Склонившись мыслями куда-то вдаль, я сделала глоток кофе — и вздрогнула от вибрации телефона. По привычке покосилась — и перехватило дыхание. Это была мама.
Вторник, прикинула я по времени. Сейчас я, наверное, рыдаю в своей комнате, освобождая в сердце место для Трента, для девочек, чёрт, может, даже для Элласбет. Я любила Кистена, но назад, в прежнюю себя, не вернусь.
Телефон, однако, продолжал настойчиво гудеть. Другая я, скорее всего, слишком утонула в горе, чтобы ответить, а мама всё равно будет звонить. Я скучала по ней и, понимая, что это плохая идея, всё-таки нажала «принять».
— Привет, мам.
— Рейчел? О, милая. — Один её голос был живым утешением, и грудь сжало. — Я слышала про Кистена. Как ты?
Горло перехватило. Сегодня был один из её хороших дней — когда умной должна быть не я.
— Больно, — прошептала я, чувствуя, как её утрата переплетается с утратой Кистена. Она совсем рядом, в паре остановок на автобусе, а не на другом конце континента. И всё, что я могла — крепче прижать телефон к уху.
— Я уже выхожу, — быстро сказала она. — Ты же у церкви?
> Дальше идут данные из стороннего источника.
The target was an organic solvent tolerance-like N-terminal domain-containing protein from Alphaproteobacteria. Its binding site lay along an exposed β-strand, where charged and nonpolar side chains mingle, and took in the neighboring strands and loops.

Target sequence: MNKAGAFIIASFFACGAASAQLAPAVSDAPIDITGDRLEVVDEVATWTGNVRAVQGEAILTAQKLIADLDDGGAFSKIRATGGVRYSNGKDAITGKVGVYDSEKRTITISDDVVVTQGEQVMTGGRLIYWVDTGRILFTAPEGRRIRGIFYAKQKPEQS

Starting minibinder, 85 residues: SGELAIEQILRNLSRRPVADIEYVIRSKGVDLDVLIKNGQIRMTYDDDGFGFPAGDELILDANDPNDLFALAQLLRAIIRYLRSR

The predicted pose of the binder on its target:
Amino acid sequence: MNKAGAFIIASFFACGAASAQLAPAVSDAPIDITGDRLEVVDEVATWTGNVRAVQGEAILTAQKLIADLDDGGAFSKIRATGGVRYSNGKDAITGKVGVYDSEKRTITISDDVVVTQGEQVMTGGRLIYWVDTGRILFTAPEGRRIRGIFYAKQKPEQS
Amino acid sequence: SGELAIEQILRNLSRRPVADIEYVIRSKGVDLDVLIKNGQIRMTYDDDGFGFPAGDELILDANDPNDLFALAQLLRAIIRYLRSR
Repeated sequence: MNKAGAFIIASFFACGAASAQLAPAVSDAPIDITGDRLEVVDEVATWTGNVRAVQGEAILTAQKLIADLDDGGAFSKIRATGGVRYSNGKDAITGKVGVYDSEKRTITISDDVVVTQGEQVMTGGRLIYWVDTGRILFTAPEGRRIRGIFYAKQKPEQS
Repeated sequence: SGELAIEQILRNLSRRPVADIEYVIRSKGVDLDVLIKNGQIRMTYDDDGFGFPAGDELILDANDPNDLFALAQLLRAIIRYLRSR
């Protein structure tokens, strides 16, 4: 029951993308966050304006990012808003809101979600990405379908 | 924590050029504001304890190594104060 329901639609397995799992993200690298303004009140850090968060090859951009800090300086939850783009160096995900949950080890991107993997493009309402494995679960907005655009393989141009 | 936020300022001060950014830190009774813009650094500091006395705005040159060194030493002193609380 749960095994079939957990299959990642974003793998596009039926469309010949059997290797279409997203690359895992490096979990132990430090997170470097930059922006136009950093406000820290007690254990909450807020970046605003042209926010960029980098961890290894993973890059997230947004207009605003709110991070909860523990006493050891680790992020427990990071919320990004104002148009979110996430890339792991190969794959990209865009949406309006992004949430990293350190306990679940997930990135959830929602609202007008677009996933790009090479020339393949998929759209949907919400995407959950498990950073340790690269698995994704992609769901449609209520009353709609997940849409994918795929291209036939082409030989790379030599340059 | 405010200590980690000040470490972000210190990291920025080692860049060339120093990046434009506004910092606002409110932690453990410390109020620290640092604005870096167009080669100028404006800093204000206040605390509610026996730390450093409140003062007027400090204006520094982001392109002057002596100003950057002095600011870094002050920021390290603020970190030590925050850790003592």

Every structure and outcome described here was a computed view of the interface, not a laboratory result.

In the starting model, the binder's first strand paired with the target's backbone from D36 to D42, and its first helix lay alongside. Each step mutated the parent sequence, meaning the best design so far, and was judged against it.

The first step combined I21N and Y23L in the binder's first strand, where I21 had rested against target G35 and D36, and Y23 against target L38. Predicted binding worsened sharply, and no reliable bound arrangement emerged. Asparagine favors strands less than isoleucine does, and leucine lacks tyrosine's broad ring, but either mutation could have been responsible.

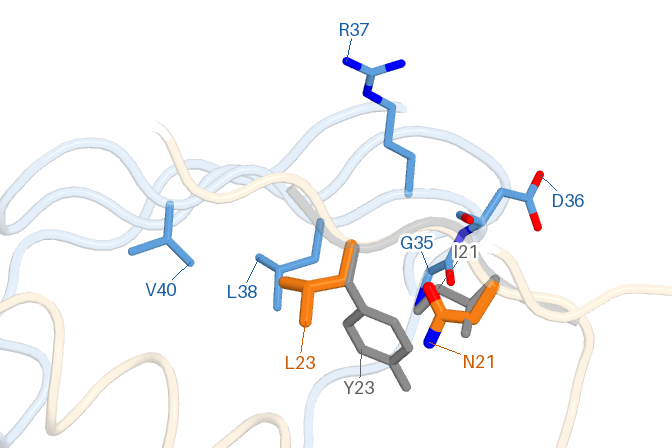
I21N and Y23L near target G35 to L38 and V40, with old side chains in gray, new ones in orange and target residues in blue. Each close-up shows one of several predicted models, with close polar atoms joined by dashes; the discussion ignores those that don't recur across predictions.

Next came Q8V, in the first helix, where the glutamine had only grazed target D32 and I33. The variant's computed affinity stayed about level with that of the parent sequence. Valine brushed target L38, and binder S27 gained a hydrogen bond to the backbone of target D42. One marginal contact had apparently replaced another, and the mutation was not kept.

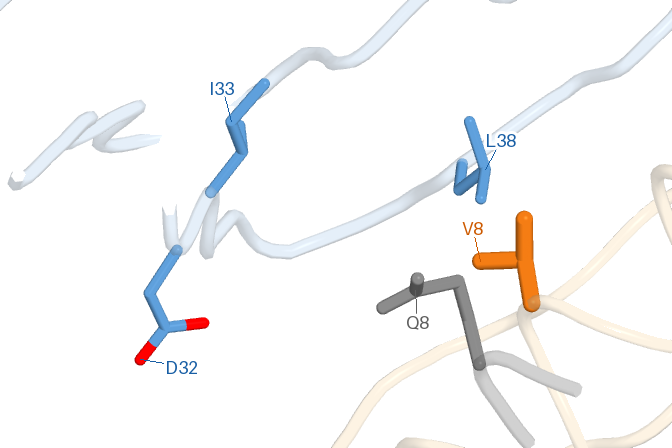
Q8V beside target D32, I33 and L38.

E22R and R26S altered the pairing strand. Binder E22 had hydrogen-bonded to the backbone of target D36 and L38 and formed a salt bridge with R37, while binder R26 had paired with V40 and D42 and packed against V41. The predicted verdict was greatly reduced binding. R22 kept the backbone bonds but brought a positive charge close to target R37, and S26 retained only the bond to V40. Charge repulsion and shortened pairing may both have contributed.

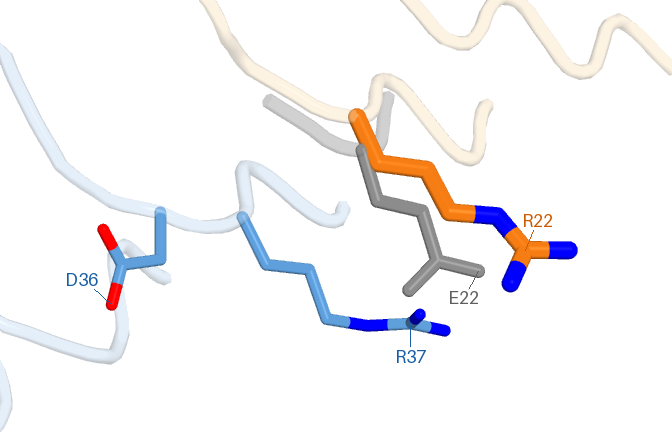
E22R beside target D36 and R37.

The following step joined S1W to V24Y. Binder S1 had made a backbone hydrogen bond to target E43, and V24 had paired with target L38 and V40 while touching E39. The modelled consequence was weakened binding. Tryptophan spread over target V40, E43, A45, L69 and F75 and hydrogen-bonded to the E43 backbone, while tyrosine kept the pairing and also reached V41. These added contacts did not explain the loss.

Я часто-часто заморгала, пытаясь вспомнить.
— Кажется, да.
— Ох, солнышко. Дай мне пять минут. Я не смогу сделать легче, но помогу вынести. Ты справишься до моего прихода?
Она знала, через что я прохожу: сама это прошла, когда умер папа.
— Мам? — Боже. Она самая смелая женщина из всех, кого я знаю. — Я люблю тебя, мам. Я слишком редко тебе это говорю.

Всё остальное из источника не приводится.